Ich habe mir das Buch auf gut Glück gekauft und anschließend die Amazon-Rezensionen gelesen, die mich schon sehr an meinem Kauf zweifeln ließen. Dann wurde ich aber sehr positiv überrascht, wobei ich im Folgenden nicht zu detailiert in den Inhalt des Buches gehen möchte. Dafür gibt es obige Einführung und außerdem möchte ich dem potenziellen Leser nicht die Spannung nehmen. ;-)
Eins noch vorweg: Wenn man einen bloßen Krimi sucht, ist man hier falsch.

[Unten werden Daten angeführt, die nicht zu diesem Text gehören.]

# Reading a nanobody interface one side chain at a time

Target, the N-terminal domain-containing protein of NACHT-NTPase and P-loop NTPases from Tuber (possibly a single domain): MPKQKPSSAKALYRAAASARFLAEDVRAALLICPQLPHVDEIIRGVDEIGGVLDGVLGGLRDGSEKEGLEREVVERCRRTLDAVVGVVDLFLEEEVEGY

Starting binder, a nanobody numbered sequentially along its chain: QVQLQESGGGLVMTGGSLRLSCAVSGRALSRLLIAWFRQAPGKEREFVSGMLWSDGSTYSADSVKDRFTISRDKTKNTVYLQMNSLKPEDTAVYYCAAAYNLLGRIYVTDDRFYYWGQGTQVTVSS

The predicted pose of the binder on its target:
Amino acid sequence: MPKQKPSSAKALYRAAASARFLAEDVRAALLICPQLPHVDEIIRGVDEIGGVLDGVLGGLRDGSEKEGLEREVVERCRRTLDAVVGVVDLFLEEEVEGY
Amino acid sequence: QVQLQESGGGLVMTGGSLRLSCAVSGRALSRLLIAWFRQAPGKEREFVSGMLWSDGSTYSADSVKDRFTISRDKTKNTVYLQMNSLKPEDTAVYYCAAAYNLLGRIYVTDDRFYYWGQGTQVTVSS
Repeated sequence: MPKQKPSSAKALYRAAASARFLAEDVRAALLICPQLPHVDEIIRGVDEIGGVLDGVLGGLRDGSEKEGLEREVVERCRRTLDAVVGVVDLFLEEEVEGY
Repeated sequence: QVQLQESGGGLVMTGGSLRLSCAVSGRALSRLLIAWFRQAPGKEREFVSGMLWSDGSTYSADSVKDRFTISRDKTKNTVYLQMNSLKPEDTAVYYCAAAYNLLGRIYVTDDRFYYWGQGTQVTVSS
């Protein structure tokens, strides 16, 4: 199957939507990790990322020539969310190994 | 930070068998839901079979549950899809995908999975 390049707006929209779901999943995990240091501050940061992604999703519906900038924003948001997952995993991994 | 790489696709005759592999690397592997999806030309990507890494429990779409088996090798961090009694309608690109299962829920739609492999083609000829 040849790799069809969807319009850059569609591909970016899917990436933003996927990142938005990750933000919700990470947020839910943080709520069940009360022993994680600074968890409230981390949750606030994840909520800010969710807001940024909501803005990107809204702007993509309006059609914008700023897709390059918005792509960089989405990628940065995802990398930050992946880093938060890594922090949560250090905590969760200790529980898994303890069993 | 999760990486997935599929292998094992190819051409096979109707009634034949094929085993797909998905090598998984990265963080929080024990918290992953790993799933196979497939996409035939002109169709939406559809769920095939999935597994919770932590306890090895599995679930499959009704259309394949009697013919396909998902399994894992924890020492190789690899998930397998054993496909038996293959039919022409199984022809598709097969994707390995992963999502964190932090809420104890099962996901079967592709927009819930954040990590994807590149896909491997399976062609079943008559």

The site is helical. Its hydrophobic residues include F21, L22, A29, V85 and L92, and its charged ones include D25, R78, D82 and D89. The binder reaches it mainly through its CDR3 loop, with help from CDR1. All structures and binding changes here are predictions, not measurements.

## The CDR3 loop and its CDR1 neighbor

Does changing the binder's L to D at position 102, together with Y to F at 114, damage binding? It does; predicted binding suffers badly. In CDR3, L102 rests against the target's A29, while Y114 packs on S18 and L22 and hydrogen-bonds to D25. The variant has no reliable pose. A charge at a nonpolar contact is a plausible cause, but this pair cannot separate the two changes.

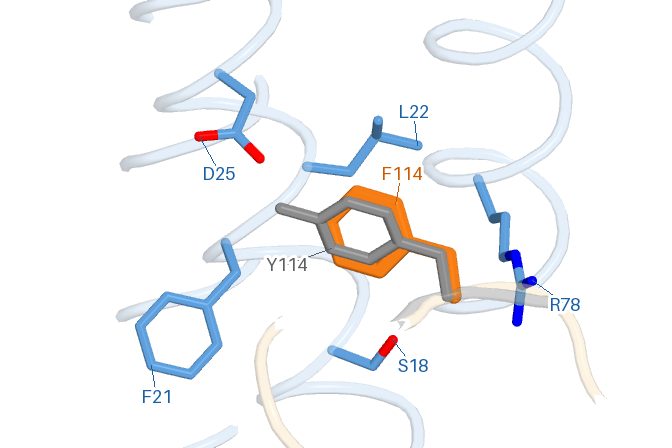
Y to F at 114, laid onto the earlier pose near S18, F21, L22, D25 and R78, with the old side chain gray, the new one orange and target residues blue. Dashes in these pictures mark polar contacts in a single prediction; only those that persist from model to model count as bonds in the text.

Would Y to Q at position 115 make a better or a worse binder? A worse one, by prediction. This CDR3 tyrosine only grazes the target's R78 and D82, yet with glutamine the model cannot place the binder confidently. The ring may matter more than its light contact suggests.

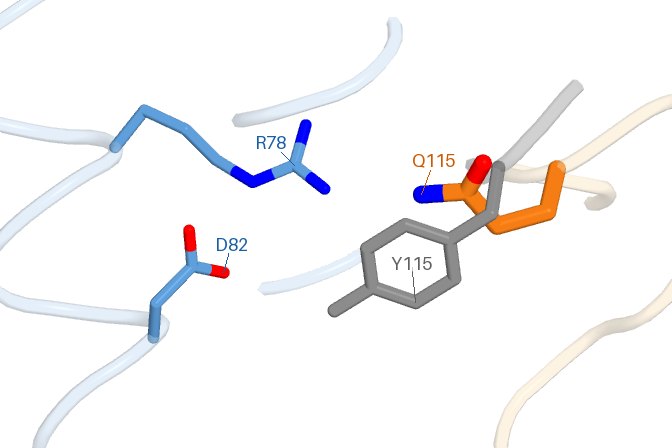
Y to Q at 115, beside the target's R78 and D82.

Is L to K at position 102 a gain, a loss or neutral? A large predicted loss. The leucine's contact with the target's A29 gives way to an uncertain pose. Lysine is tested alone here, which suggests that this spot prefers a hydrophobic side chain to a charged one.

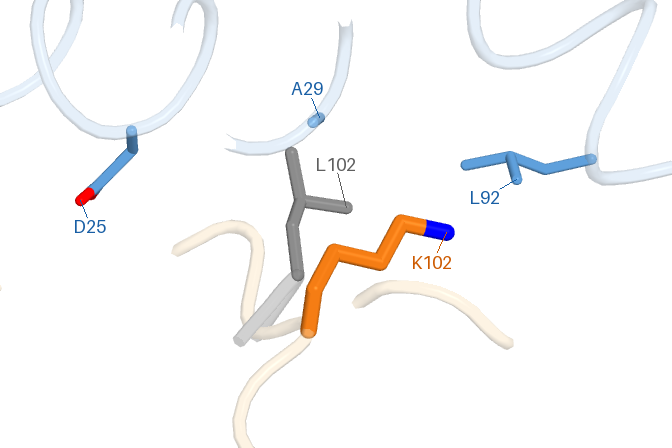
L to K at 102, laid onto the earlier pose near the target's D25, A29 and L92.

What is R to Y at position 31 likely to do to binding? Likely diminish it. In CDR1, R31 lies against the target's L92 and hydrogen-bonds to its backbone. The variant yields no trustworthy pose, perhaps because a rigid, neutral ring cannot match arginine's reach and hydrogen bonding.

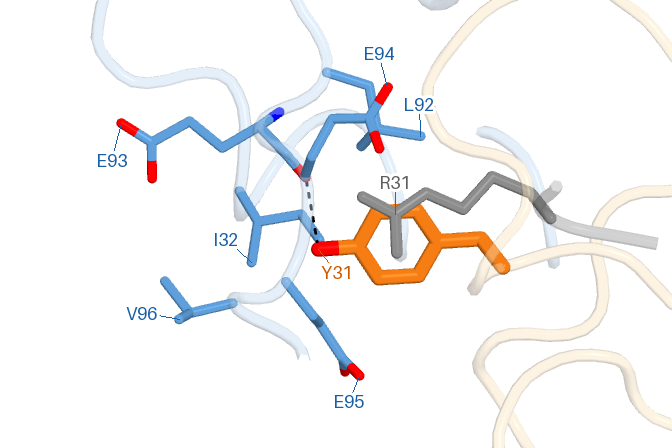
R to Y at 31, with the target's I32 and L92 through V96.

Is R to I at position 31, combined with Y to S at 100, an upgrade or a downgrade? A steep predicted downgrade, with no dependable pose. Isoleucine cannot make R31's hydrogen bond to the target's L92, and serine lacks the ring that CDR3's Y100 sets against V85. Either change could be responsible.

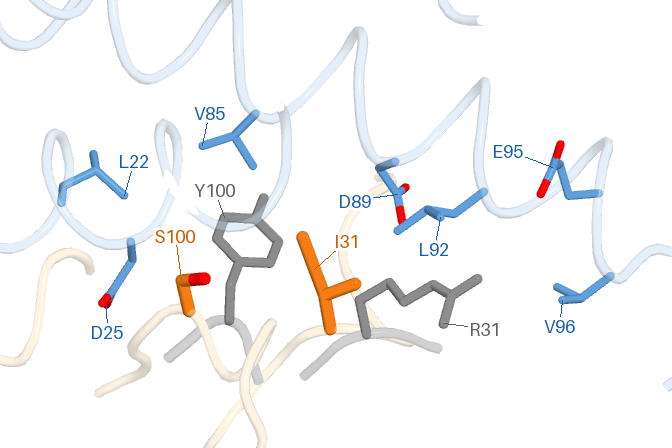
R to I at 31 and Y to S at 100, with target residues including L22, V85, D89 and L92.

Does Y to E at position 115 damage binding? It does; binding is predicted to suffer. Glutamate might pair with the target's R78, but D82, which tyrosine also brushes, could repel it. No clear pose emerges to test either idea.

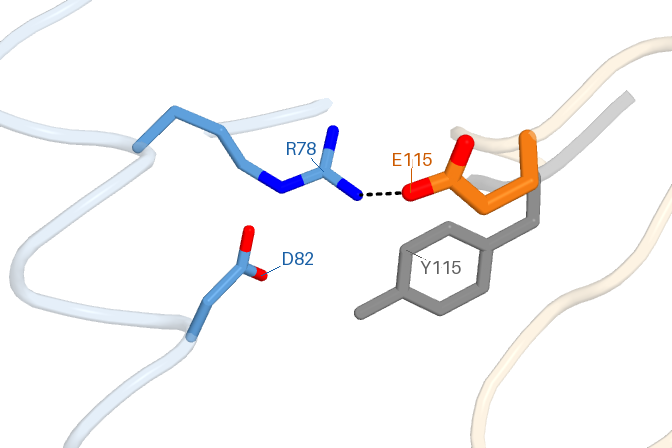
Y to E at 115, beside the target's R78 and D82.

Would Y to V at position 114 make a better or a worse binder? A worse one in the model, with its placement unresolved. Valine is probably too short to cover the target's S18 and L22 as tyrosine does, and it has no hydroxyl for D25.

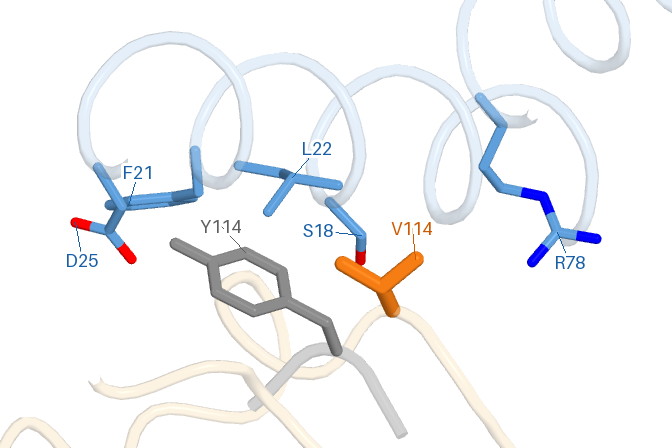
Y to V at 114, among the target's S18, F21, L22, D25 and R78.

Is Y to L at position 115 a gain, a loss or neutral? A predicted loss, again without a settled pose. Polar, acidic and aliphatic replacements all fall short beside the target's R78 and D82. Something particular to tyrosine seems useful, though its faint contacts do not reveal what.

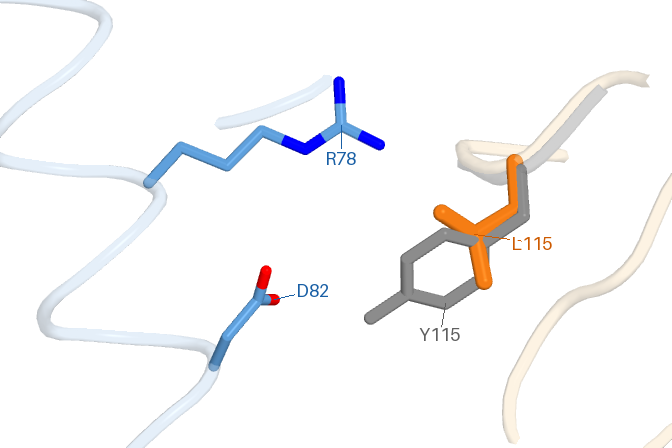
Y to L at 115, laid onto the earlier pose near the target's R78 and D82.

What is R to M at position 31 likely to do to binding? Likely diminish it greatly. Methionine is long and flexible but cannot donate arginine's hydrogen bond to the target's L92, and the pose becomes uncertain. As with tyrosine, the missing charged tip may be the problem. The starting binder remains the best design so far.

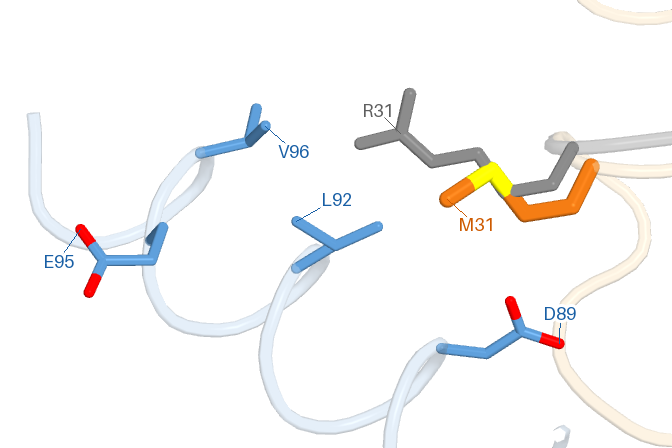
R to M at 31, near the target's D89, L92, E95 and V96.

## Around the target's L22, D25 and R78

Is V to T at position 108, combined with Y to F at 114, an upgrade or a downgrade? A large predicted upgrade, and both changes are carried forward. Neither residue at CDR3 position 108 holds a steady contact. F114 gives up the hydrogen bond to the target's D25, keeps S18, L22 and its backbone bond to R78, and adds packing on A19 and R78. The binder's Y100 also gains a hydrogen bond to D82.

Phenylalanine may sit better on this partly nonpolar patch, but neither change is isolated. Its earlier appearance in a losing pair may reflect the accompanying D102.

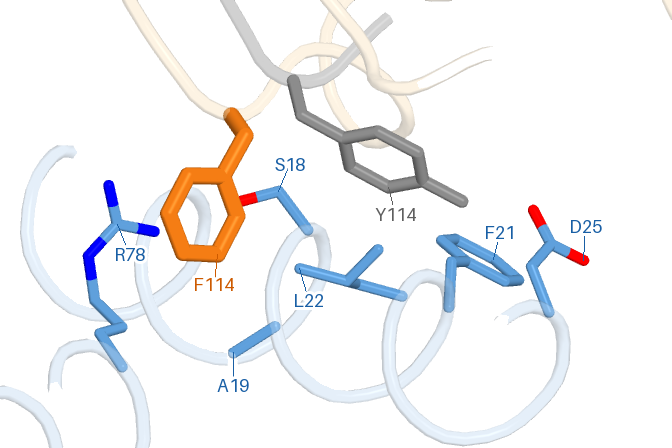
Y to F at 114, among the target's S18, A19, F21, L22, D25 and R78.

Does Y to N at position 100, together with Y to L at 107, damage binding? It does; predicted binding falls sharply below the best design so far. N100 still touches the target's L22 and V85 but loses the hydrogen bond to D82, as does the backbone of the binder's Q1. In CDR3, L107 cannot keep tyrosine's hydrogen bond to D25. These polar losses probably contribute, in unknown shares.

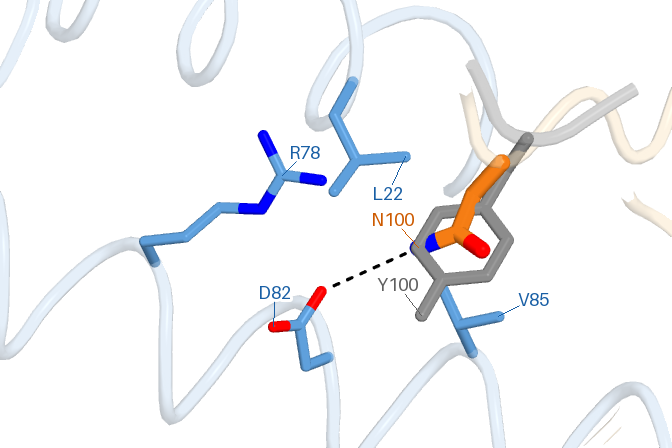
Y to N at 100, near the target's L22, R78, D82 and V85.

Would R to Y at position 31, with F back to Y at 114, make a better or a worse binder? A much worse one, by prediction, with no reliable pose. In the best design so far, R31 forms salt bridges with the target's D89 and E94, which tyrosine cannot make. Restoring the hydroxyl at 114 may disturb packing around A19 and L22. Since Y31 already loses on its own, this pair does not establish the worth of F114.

Anna Janssons Debutroman ist eine Mischung aus vielem. Der erste Mord - und auch die folgenden - als solche geraten etwas in den Hintergrund. Was viel mehr interessiert, ist der historisch-religiöse Hintergrund. Das Buch gibt sehr viele Eindrücke und Beschreibungen der nordischen Götterwelt und ist schon allein deswegen lesenswert.
Ein nächstes Schmankerl ist die private Geschichte rund um die sympathische Protagonistin Maria Wern. Zugegebenermaßen teilweise etwas klischeehaft, aber gerade der typische Schwiegermutterdrache lässt einen beim Lesen des Buches auch gern mal schmunzeln.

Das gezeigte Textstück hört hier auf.